This week I head to West Africa, in order to gather photos and stories about the amazing things God is doing there through New Tribes Mission. But as I finished packing, and ran out for a couple of last-minute things, it occured to me that some things I take for granted may mark me as weird.
OK, even weirder than you thought.
An eight-hour flight doesn’t seem that long. The leg of our trip from the USA to Europe takes about eight hours. But after longer flights on the way to Asia — including one of the longest regularly scheduled flights of any airline — that sounds like a piece of cake.
I have a favorite long-flight travel accessory: noise-canceling headphones. The headphones themselves aren’t that odd. I imagine a lot of travelers would list them as a favorite. What’s odd is, I actually have a favorite accessory for long flights. And yes, even though eight hours doesn’t seem that long to me, it’s long enough for noise-canceling headphones.
Tropical diseases? Yeah, I know.
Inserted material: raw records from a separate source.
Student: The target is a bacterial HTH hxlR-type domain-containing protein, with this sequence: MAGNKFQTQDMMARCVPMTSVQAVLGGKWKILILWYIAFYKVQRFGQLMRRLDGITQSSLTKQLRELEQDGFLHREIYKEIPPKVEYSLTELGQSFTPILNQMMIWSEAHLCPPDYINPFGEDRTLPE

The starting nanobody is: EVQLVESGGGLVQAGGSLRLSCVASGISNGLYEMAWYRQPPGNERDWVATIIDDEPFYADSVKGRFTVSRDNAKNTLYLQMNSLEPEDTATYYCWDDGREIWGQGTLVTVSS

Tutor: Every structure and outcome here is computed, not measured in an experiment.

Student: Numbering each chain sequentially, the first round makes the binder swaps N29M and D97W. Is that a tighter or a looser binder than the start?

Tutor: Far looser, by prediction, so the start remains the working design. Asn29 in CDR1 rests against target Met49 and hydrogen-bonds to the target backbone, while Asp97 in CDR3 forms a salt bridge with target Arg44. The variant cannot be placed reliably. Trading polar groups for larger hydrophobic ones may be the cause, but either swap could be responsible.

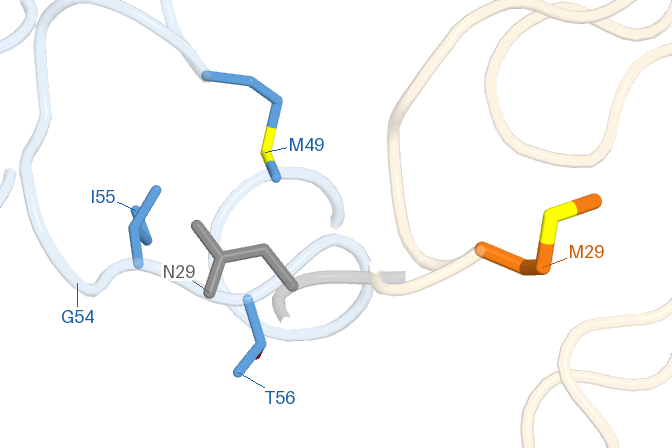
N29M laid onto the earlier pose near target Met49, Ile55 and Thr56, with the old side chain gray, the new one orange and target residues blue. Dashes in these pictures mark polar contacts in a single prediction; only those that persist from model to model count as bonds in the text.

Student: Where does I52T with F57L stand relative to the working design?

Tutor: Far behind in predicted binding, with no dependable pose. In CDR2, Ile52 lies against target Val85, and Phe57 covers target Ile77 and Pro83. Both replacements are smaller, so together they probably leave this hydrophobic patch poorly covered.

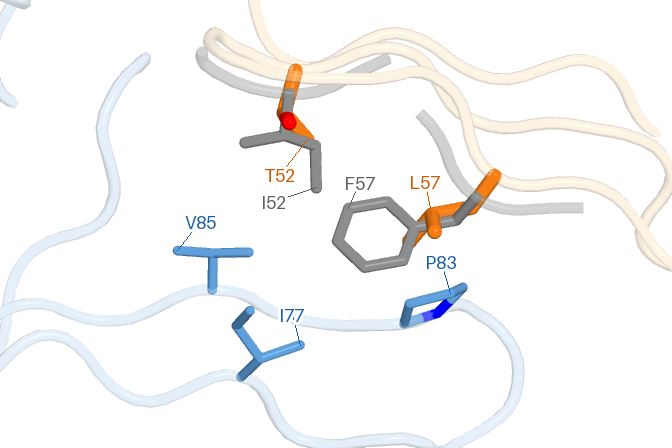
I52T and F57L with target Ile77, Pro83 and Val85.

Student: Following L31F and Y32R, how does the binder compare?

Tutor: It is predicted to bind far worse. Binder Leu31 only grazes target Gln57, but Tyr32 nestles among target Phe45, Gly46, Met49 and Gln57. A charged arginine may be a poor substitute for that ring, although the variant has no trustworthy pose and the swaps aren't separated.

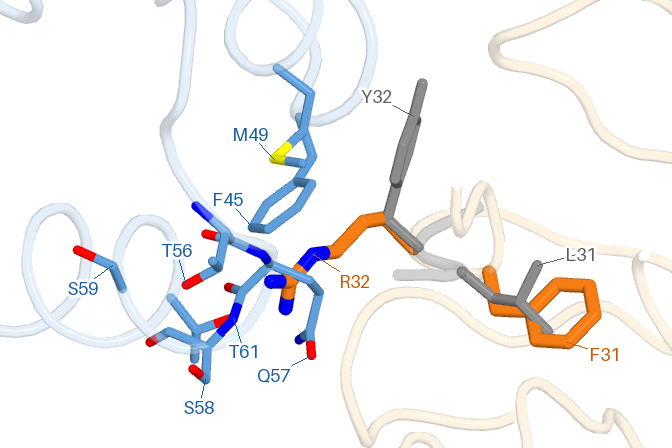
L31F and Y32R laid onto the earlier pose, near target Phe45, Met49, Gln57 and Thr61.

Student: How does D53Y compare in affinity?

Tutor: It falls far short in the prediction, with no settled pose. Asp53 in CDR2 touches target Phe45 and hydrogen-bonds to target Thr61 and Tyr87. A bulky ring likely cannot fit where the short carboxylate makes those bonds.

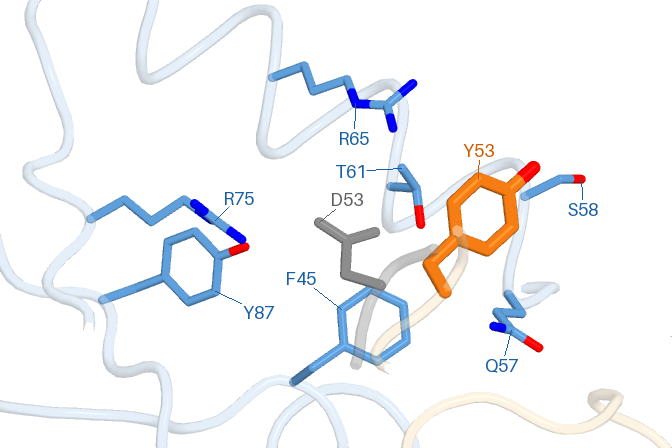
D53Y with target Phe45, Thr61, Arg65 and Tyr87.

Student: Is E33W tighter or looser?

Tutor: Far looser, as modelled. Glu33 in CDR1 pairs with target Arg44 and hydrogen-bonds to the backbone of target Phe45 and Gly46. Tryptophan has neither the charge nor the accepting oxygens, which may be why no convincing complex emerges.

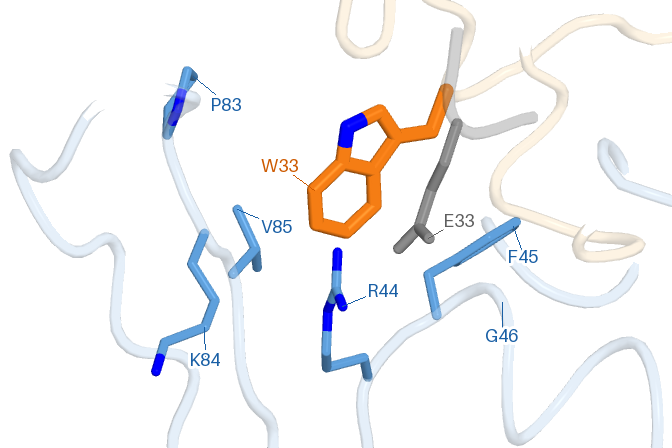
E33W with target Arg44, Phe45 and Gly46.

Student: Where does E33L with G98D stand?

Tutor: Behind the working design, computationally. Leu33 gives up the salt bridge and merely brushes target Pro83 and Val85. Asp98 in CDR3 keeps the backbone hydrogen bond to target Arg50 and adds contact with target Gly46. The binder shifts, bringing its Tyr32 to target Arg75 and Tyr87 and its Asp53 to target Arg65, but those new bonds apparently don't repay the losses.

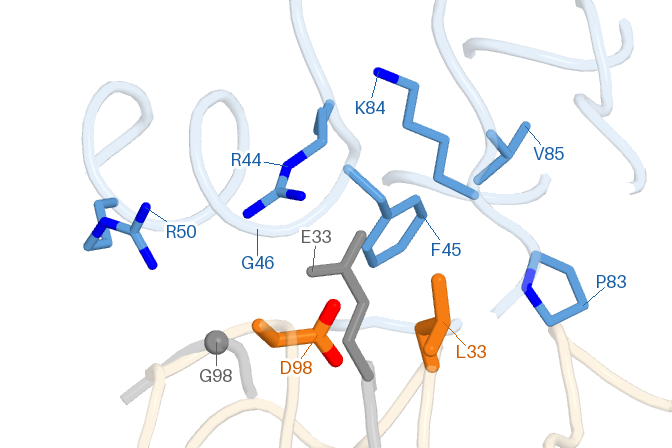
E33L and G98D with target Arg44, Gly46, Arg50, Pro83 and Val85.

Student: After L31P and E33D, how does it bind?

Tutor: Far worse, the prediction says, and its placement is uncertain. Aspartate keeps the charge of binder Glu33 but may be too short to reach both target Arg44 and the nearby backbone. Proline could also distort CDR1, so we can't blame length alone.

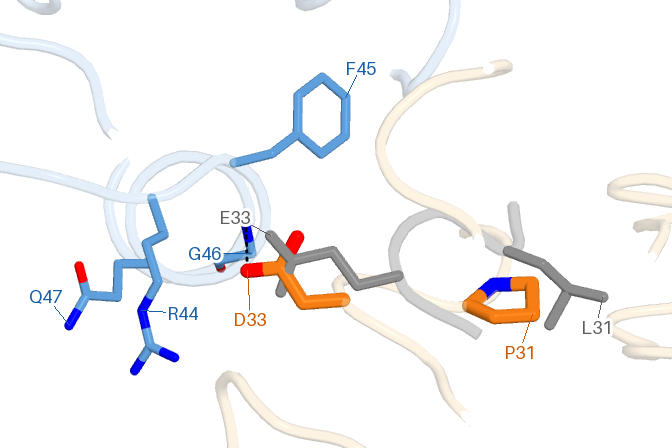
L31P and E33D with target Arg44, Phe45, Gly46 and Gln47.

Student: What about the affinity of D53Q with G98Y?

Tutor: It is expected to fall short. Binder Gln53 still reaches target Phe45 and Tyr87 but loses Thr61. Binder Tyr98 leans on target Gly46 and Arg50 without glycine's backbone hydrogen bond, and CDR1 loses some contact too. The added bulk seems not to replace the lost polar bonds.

I spent something like $600 on preventatives and inoculations, and didn’t flinch when the doctor started talking about long sleeves and pants (even though the temperature is supposed to top 100 degrees F) and bug repellant because of the all the diseases for which there are no inoculations (and in some cases, no cure).
Two-weeks-plus, no checked bags. I’m taking a carry-on and a “personal item.” And within that is a camera with two lenses, a computer and a stereo digital recorder. My headphones are actually one of the bulkiest things I’m taking, now that I’ve switched to a Surface Pro as my computer. (And I’m loving it, by the way.)
I’m lamenting the lack of a new goofy hat. For my first four trips overseas with NTM, I wore a different goofy hat each time. But I’ve worn the same one for the last four trips. I suppose that means I’ve found something that works: It’s crushable, has a chin strap and a full brim, and I can snap either or both sides up. Still, I couldn’t help but look at the tacky souvenir shops when we were in Tampa a few weeks back.
Oh well. I’ll let you know if it gets any weirder.